Pain management options in veterinary medicine continue to grow. A good vet will walk you through the plan they use and why.

Limitations to Keep in Mind

This is a promising proof-of-concept study, but it has real limits. Because the work was done on cadavers, we don’t yet know how the technique performs in living dogs — where tissues move, blood flow affects drug spread, and anatomy varies between individuals. The sample was also small (11 cadavers, 15 injections), which is appropriate for an early anatomical study but not enough to draw broad conclusions. The epidural spread seen in 4 of the 15 injections needs more study to understand its cause and what it would mean in a live patient. Future research with live animals is essential before this technique enters routine practice.

The Bottom Line

Researchers have developed a new ultrasound-guided nerve block that can accurately reach the key pain nerves in a dog’s upper neck. Tested in 15 injections across 11 cadavers, the technique consistently hit its target — a strong first step toward a better tool for dog neck pain management.
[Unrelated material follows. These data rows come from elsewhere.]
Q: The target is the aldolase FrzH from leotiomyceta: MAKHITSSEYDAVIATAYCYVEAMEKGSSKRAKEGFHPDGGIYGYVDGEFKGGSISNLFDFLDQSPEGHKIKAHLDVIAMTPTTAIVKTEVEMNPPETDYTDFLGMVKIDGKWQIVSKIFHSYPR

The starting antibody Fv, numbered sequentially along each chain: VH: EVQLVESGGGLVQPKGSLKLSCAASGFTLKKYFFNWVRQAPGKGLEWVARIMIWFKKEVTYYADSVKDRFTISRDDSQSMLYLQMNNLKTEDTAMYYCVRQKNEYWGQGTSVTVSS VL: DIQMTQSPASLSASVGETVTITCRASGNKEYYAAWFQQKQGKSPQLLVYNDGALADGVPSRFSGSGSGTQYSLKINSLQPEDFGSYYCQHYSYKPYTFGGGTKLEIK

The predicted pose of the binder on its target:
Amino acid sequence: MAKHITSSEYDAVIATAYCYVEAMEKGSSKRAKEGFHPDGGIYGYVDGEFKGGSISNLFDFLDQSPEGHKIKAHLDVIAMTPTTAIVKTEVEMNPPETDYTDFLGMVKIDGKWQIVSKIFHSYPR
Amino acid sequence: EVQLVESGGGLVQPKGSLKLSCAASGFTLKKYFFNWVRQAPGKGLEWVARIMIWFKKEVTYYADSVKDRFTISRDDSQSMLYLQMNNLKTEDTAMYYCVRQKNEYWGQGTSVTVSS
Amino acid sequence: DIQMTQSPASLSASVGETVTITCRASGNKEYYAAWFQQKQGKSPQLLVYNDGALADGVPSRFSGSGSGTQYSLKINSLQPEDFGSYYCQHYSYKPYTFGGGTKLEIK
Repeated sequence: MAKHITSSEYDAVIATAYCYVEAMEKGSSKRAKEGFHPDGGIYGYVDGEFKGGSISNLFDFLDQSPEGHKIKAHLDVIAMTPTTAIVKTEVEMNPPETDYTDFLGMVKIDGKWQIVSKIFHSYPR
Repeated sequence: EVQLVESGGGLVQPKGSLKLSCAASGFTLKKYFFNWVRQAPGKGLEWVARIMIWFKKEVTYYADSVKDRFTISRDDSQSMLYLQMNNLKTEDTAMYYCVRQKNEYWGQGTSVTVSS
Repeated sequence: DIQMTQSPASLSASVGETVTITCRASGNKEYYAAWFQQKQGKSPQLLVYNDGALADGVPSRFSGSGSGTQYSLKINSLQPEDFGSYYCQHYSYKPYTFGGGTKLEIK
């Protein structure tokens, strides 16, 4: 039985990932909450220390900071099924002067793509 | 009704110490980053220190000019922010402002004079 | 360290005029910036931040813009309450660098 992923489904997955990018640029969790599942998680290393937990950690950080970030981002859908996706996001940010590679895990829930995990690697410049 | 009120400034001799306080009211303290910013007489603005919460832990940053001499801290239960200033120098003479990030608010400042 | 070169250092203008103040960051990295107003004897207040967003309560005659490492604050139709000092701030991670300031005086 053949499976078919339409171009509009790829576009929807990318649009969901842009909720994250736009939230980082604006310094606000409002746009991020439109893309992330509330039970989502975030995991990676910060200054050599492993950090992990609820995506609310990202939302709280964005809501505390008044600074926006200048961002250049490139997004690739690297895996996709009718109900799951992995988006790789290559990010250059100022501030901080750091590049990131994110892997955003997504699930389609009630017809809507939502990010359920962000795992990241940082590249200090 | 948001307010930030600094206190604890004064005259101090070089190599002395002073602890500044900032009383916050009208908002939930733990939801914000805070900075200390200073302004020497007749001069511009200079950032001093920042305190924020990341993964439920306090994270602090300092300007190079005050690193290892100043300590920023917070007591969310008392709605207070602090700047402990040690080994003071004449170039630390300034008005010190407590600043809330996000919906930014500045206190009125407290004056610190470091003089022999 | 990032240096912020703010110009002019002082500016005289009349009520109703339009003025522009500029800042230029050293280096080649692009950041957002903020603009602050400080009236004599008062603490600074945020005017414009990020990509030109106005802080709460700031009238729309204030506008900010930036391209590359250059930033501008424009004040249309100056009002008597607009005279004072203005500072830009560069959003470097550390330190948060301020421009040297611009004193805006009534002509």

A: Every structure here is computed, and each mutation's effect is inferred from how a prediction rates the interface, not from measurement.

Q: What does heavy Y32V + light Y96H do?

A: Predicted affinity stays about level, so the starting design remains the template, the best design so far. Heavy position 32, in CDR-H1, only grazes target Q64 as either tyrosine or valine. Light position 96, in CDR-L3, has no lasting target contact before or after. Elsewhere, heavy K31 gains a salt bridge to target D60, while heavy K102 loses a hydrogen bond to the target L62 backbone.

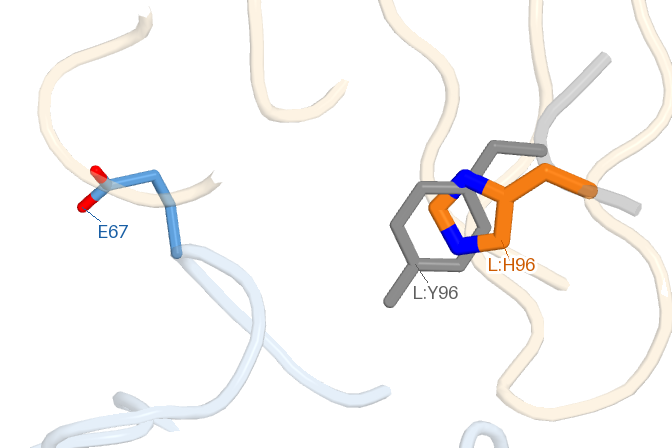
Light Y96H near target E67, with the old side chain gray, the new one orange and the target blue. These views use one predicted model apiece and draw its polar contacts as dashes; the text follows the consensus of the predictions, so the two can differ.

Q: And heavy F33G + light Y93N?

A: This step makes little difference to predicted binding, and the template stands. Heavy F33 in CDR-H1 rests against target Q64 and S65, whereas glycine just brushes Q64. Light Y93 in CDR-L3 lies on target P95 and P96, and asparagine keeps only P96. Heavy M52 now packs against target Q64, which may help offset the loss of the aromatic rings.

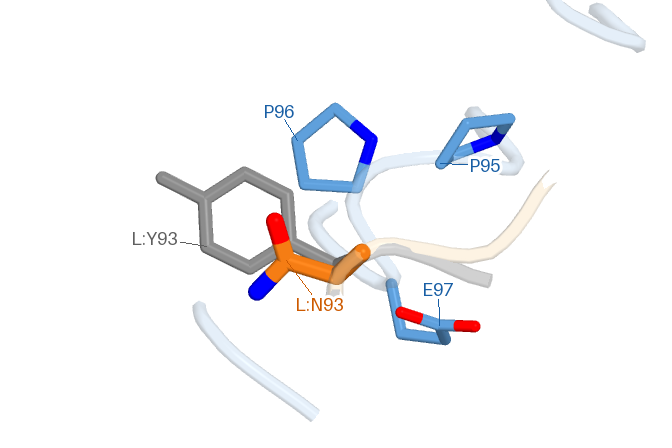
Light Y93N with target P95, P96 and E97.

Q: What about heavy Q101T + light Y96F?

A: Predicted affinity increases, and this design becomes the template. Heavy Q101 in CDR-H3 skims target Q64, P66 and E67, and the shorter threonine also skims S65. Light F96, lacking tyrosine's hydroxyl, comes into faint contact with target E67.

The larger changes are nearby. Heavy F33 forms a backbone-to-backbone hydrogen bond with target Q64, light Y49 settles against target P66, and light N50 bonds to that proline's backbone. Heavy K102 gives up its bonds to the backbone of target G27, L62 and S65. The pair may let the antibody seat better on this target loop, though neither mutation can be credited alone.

This research is still at an early stage, and live-animal trials have not happened yet. But the results are encouraging. If future studies confirm both the safety and the effectiveness of this approach in living dogs, veterinarians could gain a valuable new option for managing neck pain more precisely — with less medication and more comfort for their patients.

For now, if you have concerns about your dog’s pain management — especially around any neck or spinal procedure — the best step is always a conversation with your veterinarian.


This article summarizes peer-reviewed research for educational purposes. Always consult with your veterinarian for personalized advice about your pet’s health and behavior.